Il cibo, il peso, la bilancia, sono tutte parole che per chi soffre di DCA hanno un significato diverso, quasi totalizzante sul senso stesso dell’esistenza. Quando lei ad un certo punto chiede di poter mangiare con loro, condividendo lo stesso pasto, che tipo di esperienza vive? Ce la descriva, se riesce, soprattutto dal punto di vista emozionale.

“Sapevo di entrare in un contesto delicatissimo, dove in qualunque momento e per una minima cosa avrei potuto risultare invadente innescando una reazione emotiva di qualunque tipo. Sentivo nell’aria una grande tensione e mi sembrava di percepire anche una certa paura da parte delle ragazze che guardavano il piatto. Si sentivano in colpa ancora prima di mangiare. C’era un’energia molto bassa nella stanza ma ho pensato che parlare di qualcosa che rimandasse sensazioni positive potesse aiutare ad affrontare la situazione.

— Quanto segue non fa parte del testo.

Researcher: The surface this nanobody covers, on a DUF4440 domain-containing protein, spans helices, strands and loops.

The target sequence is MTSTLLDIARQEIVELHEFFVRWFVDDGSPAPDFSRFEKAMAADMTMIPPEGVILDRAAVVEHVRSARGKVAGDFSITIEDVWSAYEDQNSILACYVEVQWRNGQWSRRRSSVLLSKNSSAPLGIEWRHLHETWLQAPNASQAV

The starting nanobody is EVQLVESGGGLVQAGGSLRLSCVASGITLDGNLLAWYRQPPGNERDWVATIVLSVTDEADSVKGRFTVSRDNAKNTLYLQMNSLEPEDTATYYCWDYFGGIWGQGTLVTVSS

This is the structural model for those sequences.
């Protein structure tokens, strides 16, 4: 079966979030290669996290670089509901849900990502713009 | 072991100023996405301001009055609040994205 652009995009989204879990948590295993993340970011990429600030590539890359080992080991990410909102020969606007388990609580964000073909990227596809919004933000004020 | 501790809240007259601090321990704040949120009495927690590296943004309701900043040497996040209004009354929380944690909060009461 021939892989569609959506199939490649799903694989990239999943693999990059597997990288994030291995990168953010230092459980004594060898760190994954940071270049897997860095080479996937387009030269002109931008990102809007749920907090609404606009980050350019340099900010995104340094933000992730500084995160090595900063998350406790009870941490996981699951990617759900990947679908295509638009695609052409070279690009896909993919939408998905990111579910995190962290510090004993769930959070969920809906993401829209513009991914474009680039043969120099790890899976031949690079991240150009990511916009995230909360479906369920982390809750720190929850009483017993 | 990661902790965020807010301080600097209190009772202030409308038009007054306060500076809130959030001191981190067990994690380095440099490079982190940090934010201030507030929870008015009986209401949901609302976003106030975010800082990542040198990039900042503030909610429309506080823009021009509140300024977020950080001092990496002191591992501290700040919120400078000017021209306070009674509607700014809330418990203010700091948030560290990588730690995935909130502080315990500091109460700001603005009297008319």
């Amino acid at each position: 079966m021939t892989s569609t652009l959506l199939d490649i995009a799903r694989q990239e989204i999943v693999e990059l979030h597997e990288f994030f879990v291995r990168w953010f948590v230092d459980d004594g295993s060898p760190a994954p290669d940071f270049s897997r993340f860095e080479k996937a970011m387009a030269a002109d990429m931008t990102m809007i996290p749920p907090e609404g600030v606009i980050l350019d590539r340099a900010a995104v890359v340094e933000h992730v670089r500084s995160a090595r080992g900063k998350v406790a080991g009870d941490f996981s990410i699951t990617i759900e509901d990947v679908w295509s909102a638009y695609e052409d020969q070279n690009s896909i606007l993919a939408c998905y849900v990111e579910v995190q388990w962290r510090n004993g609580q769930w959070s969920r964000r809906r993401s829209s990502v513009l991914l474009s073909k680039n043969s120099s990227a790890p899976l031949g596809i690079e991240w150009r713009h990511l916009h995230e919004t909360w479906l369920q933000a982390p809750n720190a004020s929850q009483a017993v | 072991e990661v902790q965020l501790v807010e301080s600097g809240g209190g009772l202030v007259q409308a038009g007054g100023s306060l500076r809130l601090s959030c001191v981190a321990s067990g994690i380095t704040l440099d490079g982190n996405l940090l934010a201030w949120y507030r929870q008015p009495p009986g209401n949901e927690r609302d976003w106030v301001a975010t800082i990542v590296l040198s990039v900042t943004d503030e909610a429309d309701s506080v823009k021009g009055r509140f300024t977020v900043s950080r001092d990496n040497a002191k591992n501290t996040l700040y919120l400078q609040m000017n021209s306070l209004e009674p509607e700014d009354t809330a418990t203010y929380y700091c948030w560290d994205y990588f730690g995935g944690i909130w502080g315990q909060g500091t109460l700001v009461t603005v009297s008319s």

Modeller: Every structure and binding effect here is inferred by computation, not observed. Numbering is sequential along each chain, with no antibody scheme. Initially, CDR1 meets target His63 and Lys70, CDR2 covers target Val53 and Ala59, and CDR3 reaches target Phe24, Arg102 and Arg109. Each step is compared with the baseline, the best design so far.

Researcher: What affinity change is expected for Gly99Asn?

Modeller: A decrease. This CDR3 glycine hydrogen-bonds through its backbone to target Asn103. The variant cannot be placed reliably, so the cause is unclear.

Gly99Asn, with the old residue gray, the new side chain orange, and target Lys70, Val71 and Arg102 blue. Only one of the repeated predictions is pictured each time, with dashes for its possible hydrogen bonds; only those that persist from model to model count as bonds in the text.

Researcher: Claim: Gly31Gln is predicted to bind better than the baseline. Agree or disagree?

Così abbiamo ascoltato della musica, parlato di concerti, di esperienze per loro importanti.  Mi è sembrato che per un po’ la cupezza si sia allontanata e ci è scappato anche qualche sorriso e momenti di vitalità.”

 

C’è una storia di rinascita che l’ha colpita talmente tanto da poter essere considerata paradigmatica di come potrebbe/dovrebbe svolgersi un percorso di uscita dai DCA, e che possa fungere da messaggio di speranza anche per i familiari dei ragazzi/e che stanno per iniziare la cura?

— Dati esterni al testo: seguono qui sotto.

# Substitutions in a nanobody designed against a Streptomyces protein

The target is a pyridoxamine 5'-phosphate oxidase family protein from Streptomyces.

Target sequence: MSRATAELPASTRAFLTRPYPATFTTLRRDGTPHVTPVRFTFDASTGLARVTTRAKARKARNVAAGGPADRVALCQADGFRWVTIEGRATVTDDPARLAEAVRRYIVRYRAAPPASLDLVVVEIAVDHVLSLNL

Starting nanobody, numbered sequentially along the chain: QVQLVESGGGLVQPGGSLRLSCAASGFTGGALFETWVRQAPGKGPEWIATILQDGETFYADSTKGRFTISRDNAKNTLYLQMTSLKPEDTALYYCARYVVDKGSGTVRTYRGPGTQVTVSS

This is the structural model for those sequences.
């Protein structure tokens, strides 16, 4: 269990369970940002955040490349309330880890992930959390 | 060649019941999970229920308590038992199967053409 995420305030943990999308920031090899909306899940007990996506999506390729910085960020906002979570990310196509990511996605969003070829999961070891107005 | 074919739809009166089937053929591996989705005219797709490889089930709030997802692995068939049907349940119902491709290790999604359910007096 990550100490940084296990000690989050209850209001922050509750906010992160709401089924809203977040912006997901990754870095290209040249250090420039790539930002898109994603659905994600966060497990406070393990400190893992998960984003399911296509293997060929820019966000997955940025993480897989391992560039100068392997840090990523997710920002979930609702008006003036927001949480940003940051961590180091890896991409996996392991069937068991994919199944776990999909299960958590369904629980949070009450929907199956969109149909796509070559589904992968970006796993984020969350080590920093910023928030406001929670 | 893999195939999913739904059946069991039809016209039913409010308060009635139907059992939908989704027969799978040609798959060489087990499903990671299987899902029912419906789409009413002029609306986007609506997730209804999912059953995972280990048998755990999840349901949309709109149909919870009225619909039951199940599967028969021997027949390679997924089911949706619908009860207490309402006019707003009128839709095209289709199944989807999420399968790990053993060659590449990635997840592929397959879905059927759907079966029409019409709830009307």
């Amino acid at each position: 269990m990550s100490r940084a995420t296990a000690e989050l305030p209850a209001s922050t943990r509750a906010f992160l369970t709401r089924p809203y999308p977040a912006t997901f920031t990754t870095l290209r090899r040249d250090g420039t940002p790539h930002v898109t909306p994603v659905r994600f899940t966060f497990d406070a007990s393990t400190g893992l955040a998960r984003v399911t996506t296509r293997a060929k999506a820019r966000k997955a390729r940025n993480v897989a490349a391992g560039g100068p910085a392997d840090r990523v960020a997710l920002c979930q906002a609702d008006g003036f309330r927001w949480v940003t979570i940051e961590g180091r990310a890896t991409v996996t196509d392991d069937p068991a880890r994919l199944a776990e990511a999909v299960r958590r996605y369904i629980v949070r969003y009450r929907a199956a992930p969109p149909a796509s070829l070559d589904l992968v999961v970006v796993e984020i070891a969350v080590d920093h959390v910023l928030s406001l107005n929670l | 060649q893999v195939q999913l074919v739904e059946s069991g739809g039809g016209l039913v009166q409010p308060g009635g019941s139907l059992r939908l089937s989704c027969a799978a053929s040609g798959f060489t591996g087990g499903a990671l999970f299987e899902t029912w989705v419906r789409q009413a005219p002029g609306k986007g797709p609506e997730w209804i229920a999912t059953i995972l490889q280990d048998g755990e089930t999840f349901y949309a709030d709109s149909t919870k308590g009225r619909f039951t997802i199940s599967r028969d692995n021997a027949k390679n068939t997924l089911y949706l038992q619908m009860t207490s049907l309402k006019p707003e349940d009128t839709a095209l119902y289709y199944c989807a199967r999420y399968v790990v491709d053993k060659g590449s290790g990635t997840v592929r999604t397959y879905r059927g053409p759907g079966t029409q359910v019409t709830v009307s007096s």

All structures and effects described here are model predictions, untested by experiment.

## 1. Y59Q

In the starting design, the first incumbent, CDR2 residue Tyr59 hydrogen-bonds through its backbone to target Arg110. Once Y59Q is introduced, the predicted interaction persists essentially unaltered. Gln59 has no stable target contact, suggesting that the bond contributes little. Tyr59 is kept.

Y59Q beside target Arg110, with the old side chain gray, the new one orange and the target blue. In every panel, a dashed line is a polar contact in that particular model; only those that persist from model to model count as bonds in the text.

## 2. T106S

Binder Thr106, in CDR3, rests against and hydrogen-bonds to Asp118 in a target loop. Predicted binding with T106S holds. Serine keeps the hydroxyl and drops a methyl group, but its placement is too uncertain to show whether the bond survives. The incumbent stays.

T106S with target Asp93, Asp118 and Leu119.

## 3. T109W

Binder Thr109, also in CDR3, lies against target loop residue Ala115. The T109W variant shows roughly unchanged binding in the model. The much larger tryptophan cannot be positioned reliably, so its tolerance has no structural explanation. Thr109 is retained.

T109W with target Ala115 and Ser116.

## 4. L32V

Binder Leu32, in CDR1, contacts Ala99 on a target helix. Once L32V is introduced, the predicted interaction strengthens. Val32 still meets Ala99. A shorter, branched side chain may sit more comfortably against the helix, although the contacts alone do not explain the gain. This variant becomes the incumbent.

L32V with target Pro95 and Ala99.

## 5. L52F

“Quella di Alberto, un ragazzo che per anni ha combattuto la sua battaglia col cibo prima sviluppando una forma grave di anoressia nervosa, poi passando alla bulimia e finendo in rianimazione a causa di un uso eccessivo di psicofarmaci. Ma trovo paradigmatica questa storia per il modo in cui Alberto ha scavato nelle sue relazioni familiari, andando a scoprire cosa lo avesse bloccato e liberandosi da una forma di giudizio che gli impediva di vedere la verità dei rapporti che aveva vissuto a casa. E scoprendo anche qualcosa che non aveva mai saputo prima, qualcosa che si è rivelato liberatorio. Alberto credeva di essere stato abbandonato, solo quando si è riconciliato con i suoi genitori ha potuto iniziare a conoscere sé stesso. Oggi è un medico affermato che cura i disturbi alimentari in un centro molto rinomato.”

 

L’ultima domanda è una curiosità: come è stato scelto il titolo della docu-serie Fame d’amore? E c’è davvero la mancanza/ricerca d’amore dietro l’aumento dei casi di DCA anche nel nostro Paese?

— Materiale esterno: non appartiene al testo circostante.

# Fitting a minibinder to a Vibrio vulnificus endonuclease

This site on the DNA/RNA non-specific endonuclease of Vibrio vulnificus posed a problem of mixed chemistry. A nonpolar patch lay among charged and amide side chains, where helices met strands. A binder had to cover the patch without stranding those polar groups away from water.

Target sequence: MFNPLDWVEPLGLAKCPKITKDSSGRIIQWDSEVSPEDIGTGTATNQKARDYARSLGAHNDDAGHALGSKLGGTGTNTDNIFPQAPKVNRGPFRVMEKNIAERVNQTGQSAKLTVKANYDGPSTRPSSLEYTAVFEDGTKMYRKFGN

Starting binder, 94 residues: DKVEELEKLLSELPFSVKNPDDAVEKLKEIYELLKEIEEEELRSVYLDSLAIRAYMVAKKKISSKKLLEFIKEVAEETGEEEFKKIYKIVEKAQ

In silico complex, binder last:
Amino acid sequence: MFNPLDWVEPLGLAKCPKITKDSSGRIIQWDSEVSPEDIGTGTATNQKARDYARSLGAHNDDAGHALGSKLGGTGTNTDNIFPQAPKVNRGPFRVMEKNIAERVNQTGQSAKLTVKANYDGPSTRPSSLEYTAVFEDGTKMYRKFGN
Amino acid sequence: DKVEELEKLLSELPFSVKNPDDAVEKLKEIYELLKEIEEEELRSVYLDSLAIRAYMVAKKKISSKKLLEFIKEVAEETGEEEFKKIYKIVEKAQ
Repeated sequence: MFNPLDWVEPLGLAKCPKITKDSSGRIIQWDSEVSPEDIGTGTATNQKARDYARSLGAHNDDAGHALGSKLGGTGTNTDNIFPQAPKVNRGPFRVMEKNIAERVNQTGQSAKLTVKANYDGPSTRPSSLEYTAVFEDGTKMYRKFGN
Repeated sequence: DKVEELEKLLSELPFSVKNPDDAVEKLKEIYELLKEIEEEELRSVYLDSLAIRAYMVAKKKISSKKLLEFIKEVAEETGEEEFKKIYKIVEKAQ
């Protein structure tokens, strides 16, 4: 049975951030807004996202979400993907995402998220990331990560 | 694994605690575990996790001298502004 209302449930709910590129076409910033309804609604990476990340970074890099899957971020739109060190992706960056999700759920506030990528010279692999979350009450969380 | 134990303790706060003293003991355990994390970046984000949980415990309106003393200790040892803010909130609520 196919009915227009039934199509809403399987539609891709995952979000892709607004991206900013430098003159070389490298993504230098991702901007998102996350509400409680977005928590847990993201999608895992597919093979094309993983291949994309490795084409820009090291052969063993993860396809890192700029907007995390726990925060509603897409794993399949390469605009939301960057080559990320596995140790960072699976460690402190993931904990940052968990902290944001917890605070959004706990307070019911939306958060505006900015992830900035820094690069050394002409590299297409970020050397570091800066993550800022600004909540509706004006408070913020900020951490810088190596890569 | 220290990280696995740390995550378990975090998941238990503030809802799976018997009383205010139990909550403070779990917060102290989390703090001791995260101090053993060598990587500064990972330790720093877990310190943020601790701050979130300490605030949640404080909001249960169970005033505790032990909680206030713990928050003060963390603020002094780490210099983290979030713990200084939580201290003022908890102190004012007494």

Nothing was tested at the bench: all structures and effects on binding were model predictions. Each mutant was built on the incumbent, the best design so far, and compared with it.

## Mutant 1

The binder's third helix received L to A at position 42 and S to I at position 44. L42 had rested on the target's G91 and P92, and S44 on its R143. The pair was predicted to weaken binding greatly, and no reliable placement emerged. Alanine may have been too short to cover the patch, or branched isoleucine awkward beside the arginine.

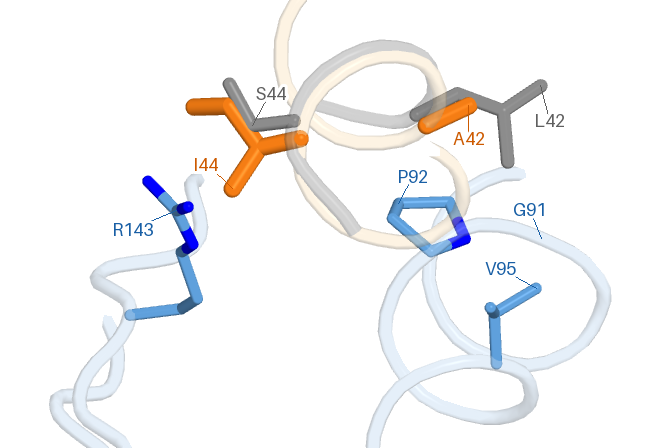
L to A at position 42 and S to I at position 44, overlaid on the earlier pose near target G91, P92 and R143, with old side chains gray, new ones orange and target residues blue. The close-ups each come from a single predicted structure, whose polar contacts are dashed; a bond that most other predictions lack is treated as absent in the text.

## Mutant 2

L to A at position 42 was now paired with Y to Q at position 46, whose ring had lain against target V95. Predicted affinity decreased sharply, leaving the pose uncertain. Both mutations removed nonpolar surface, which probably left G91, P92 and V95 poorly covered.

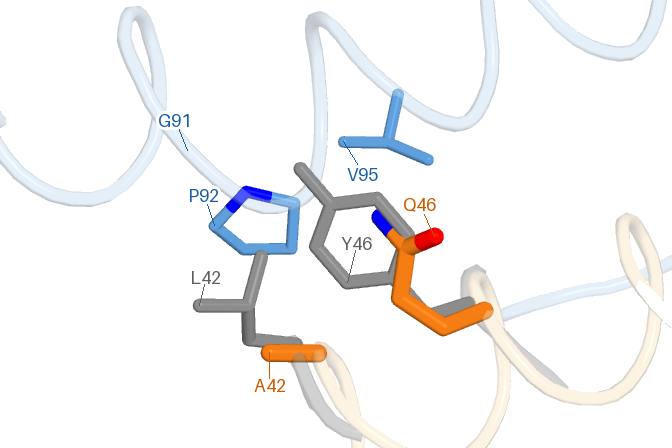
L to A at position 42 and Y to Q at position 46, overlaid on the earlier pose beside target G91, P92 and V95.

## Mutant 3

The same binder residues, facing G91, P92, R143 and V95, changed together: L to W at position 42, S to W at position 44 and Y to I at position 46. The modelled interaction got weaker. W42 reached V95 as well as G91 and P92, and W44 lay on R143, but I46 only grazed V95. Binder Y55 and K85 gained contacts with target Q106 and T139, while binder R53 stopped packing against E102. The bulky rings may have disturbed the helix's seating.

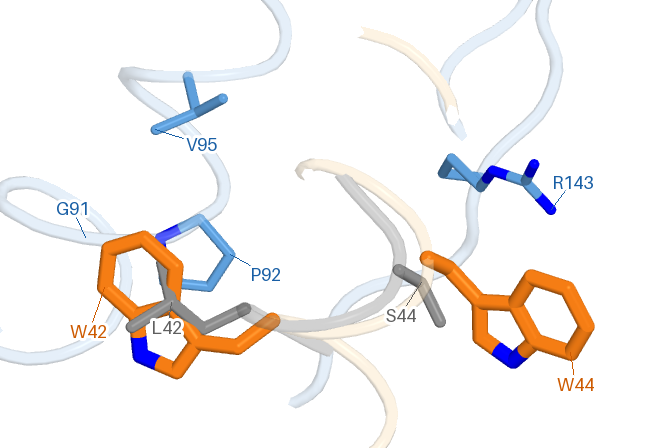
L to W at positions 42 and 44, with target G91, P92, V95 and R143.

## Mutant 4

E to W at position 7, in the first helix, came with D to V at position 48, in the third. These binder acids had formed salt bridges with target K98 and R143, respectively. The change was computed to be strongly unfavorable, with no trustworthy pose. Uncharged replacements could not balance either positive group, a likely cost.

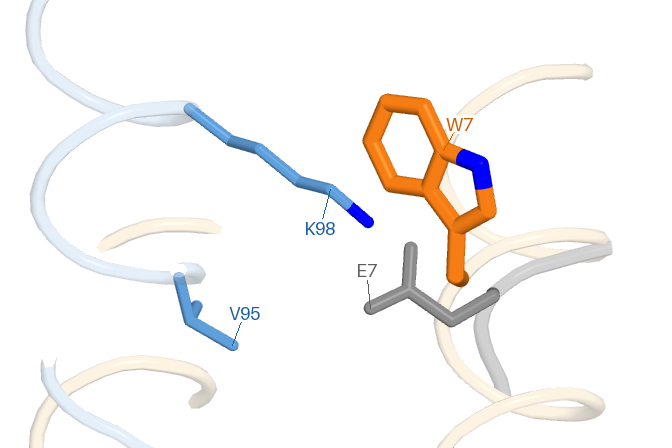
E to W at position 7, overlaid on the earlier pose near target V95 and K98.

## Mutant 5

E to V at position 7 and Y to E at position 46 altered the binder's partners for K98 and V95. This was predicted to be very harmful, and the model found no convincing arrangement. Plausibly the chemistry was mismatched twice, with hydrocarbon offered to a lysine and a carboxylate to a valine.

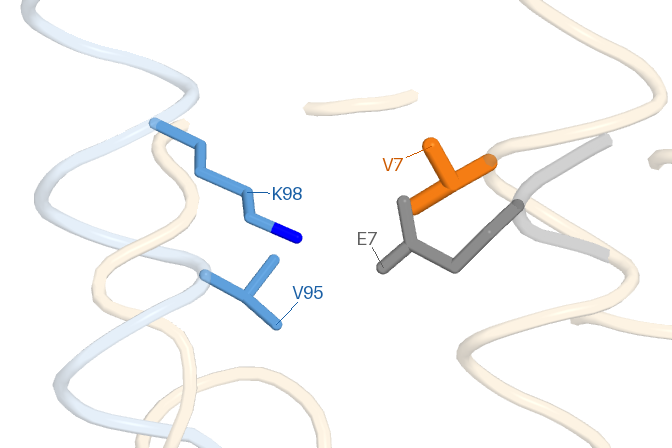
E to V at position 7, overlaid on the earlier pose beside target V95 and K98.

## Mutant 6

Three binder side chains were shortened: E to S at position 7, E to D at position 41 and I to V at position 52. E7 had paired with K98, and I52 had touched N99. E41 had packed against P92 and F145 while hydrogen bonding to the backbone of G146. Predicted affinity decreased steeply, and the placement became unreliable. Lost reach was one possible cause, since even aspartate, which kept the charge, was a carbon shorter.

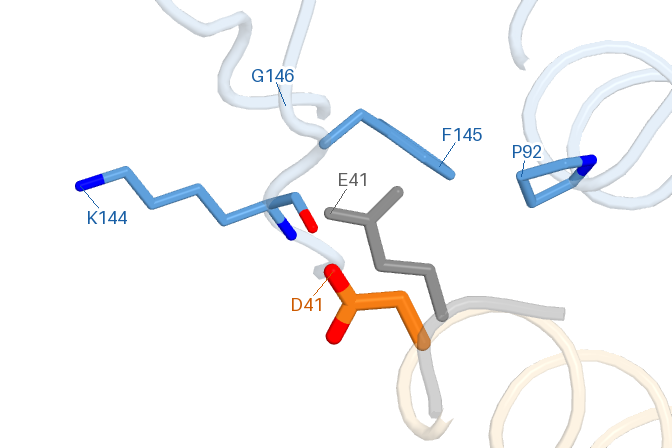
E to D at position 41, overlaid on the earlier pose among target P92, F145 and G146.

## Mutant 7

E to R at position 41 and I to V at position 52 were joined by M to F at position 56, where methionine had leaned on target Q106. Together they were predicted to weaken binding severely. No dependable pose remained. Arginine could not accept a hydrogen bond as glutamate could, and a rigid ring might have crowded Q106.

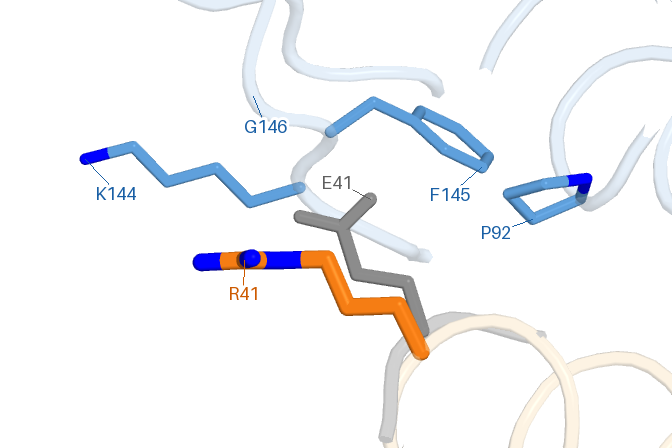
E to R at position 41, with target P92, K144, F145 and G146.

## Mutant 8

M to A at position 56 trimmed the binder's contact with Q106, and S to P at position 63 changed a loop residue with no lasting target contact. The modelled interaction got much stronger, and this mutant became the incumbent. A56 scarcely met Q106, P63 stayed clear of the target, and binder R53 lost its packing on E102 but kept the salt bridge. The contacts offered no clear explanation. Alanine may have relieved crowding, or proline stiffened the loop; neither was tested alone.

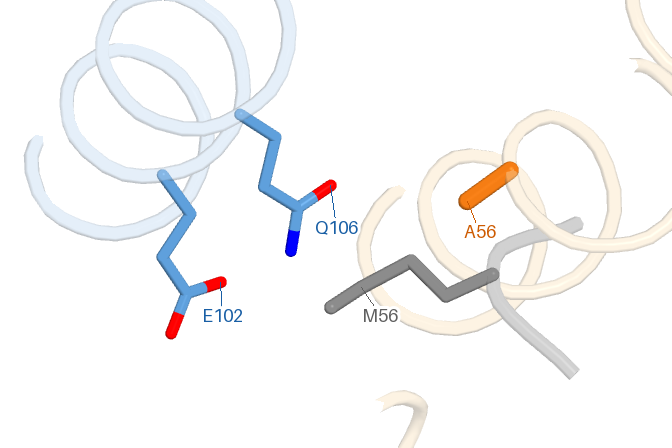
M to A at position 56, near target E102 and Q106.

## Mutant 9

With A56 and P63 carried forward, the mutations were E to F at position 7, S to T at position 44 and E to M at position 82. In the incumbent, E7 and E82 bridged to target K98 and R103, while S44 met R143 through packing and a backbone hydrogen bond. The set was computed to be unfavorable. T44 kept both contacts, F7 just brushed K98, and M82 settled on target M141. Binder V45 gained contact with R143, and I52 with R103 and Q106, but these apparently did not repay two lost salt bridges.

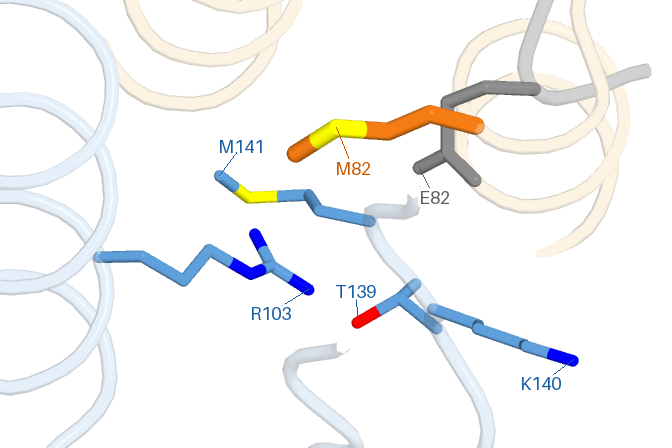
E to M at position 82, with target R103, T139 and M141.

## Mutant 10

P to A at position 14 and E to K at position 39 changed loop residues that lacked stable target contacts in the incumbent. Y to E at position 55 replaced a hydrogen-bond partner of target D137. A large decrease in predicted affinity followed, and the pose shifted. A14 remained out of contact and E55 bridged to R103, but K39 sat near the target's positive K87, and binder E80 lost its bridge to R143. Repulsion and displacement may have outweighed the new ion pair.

“Il titolo si deve a una felice intuizione del prof. Leonardo Mendolicchio e nasce dalla sua esperienza professionale. Dietro ai disturbi alimentari ci sono una serie di cause e concause ovviamente, noi abbiamo solo evidenziato come nelle storie dei nostri ragazzi sia assai frequente una grave forma di svalutazione delle loro esigenze così come delle loro passioni, emozioni, sentimenti. Nelle loro narrazioni emerge forte e chiara la sensazione di non sentirsi amati, se non addirittura di essersi sentiti rifiutati fino a decidere di annullare loro stessi per non dare fastidio. Professionalmente mi piace constatare che anche dal punto di vista mediatico siamo arrivati a riconoscere che non possiamo più parlare con superficialità di questo tema (vedi il famoso “non mangia perché vuole fare la modella”) perché la crescita del disagio è sempre più evidente e dice sicuramente qualcosa del modo in cui stiamo costruendo le nostre relazioni. La domanda che mi faccio è: siamo pronti a farci giudicare sull’amore?”

 

Intervista a cura del Direttore Scientifico Prof. Sergio De Filippis, e della Responsabile Editoriale Dott.ssa Paola Perria.